**Task goal:** Reproduce every record exactly as it appears, but not the pictures.

**Supplied records:**
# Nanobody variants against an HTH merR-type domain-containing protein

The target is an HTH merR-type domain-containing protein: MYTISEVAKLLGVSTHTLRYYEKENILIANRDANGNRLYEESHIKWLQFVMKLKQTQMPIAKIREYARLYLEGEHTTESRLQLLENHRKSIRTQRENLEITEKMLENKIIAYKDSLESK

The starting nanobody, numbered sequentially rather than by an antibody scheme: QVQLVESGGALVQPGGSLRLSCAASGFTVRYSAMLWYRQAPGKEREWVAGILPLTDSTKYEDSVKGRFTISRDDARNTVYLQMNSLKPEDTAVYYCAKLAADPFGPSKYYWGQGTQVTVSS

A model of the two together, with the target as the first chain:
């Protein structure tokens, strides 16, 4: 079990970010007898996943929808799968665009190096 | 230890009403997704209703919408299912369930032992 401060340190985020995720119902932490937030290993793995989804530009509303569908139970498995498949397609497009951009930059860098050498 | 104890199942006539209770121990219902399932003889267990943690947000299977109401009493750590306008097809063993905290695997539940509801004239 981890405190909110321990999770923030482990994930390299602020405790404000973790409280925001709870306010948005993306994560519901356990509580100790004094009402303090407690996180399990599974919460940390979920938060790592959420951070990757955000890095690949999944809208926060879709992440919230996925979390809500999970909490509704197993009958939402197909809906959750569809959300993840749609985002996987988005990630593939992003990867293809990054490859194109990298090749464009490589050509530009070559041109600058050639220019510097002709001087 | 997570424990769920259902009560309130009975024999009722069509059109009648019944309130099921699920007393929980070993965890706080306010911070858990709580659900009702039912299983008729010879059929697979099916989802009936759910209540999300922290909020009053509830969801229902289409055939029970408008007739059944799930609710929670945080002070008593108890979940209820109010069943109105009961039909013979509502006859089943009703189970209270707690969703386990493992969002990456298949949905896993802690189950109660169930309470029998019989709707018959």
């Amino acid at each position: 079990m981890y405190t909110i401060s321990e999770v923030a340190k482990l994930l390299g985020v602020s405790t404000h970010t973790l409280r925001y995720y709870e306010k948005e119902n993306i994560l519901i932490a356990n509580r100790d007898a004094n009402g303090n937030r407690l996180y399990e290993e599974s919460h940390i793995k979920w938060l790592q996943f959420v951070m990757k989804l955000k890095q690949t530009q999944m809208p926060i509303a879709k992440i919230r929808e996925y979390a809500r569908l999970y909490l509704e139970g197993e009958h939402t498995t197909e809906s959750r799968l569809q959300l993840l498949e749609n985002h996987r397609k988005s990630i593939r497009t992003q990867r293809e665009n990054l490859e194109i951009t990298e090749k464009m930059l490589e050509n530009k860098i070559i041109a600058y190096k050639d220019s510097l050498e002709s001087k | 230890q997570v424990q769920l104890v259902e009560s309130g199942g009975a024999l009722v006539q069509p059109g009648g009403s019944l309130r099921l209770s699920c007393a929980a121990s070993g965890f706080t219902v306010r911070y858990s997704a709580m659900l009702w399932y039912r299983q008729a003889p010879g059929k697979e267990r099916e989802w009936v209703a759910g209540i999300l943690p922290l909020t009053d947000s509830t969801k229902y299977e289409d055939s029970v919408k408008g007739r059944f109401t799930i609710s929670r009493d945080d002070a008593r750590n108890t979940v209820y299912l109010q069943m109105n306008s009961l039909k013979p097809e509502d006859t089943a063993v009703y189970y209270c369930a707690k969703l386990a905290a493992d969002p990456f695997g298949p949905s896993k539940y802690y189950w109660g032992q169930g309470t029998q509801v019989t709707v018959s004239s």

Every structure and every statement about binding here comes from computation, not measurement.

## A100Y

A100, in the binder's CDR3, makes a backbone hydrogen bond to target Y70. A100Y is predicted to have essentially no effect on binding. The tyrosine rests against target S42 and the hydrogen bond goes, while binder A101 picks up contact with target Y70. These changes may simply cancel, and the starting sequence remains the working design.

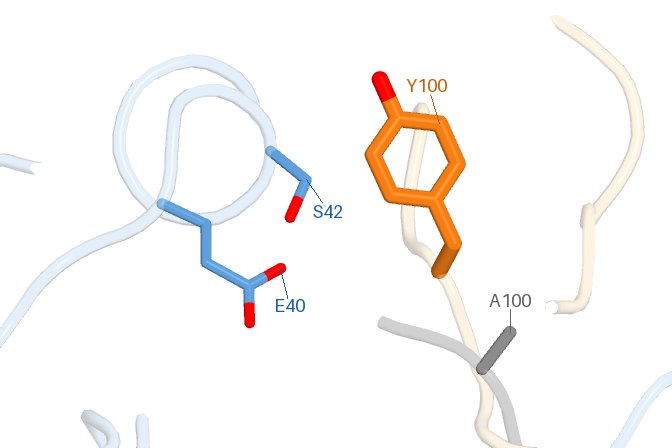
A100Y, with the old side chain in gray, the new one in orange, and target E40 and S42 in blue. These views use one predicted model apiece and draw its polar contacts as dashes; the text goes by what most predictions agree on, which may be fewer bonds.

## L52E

**Result of the exercise:**
# Nanobody variants against an HTH merR-type domain-containing protein

The target is an HTH merR-type domain-containing protein: MYTISEVAKLLGVSTHTLRYYEKENILIANRDANGNRLYEESHIKWLQFVMKLKQTQMPIAKIREYARLYLEGEHTTESRLQLLENHRKSIRTQRENLEITEKMLENKIIAYKDSLESK

The starting nanobody, numbered sequentially rather than by an antibody scheme: QVQLVESGGALVQPGGSLRLSCAASGFTVRYSAMLWYRQAPGKEREWVAGILPLTDSTKYEDSVKGRFTISRDDARNTVYLQMNSLKPEDTAVYYCAKLAADPFGPSKYYWGQGTQVTVSS

A model of the two together, with the target as the first chain:
């Protein structure tokens, strides 16, 4: 079990970010007898996943929808799968665009190096 | 230890009403997704209703919408299912369930032992 401060340190985020995720119902932490937030290993793995989804530009509303569908139970498995498949397609497009951009930059860098050498 | 104890199942006539209770121990219902399932003889267990943690947000299977109401009493750590306008097809063993905290695997539940509801004239 981890405190909110321990999770923030482990994930390299602020405790404000973790409280925001709870306010948005993306994560519901356990509580100790004094009402303090407690996180399990599974919460940390979920938060790592959420951070990757955000890095690949999944809208926060879709992440919230996925979390809500999970909490509704197993009958939402197909809906959750569809959300993840749609985002996987988005990630593939992003990867293809990054490859194109990298090749464009490589050509530009070559041109600058050639220019510097002709001087 | 997570424990769920259902009560309130009975024999009722069509059109009648019944309130099921699920007393929980070993965890706080306010911070858990709580659900009702039912299983008729010879059929697979099916989802009936759910209540999300922290909020009053509830969801229902289409055939029970408008007739059944799930609710929670945080002070008593108890979940209820109010069943109105009961039909013979509502006859089943009703189970209270707690969703386990493992969002990456298949949905896993802690189950109660169930309470029998019989709707018959």
């Amino acid at each position: 079990m981890y405190t909110i401060s321990e999770v923030a340190k482990l994930l390299g985020v602020s405790t404000h970010t973790l409280r925001y995720y709870e306010k948005e119902n993306i994560l519901i932490a356990n509580r100790d007898a004094n009402g303090n937030r407690l996180y399990e290993e599974s919460h940390i793995k979920w938060l790592q996943f959420v951070m990757k989804l955000k890095q690949t530009q999944m809208p926060i509303a879709k992440i919230r929808e996925y979390a809500r569908l999970y909490l509704e139970g197993e009958h939402t498995t197909e809906s959750r799968l569809q959300l993840l498949e749609n985002h996987r397609k988005s990630i593939r497009t992003q990867r293809e665009n990054l490859e194109i951009t990298e090749k464009m930059l490589e050509n530009k860098i070559i041109a600058y190096k050639d220019s510097l050498e002709s001087k | 230890q997570v424990q769920l104890v259902e009560s309130g199942g009975a024999l009722v006539q069509p059109g009648g009403s019944l309130r099921l209770s699920c007393a929980a121990s070993g965890f706080t219902v306010r911070y858990s997704a709580m659900l009702w399932y039912r299983q008729a003889p010879g059929k697979e267990r099916e989802w009936v209703a759910g209540i999300l943690p922290l909020t009053d947000s509830t969801k229902y299977e289409d055939s029970v919408k408008g007739r059944f109401t799930i609710s929670r009493d945080d002070a008593r750590n108890t979940v209820y299912l109010q069943m109105n306008s009961l039909k013979p097809e509502d006859t089943a063993v009703y189970y209270c369930a707690k969703l386990a905290a493992d969002p990456f695997g298949p949905s896993k539940y802690y189950w109660g032992q169930g309470t029998q509801v019989t709707v018959s004239s």

Every structure and every statement about binding here comes from computation, not measurement.

## A100Y

A100, in the binder's CDR3, makes a backbone hydrogen bond to target Y70. A100Y is predicted to have essentially no effect on binding. The tyrosine rests against target S42 and the hydrogen bond goes, while binder A101 picks up contact with target Y70. These changes may simply cancel, and the starting sequence remains the working design.

A100Y, with the old side chain in gray, the new one in orange, and target E40 and S42 in blue. These views use one predicted model apiece and draw its polar contacts as dashes; the text goes by what most predictions agree on, which may be fewer bonds.

## L52E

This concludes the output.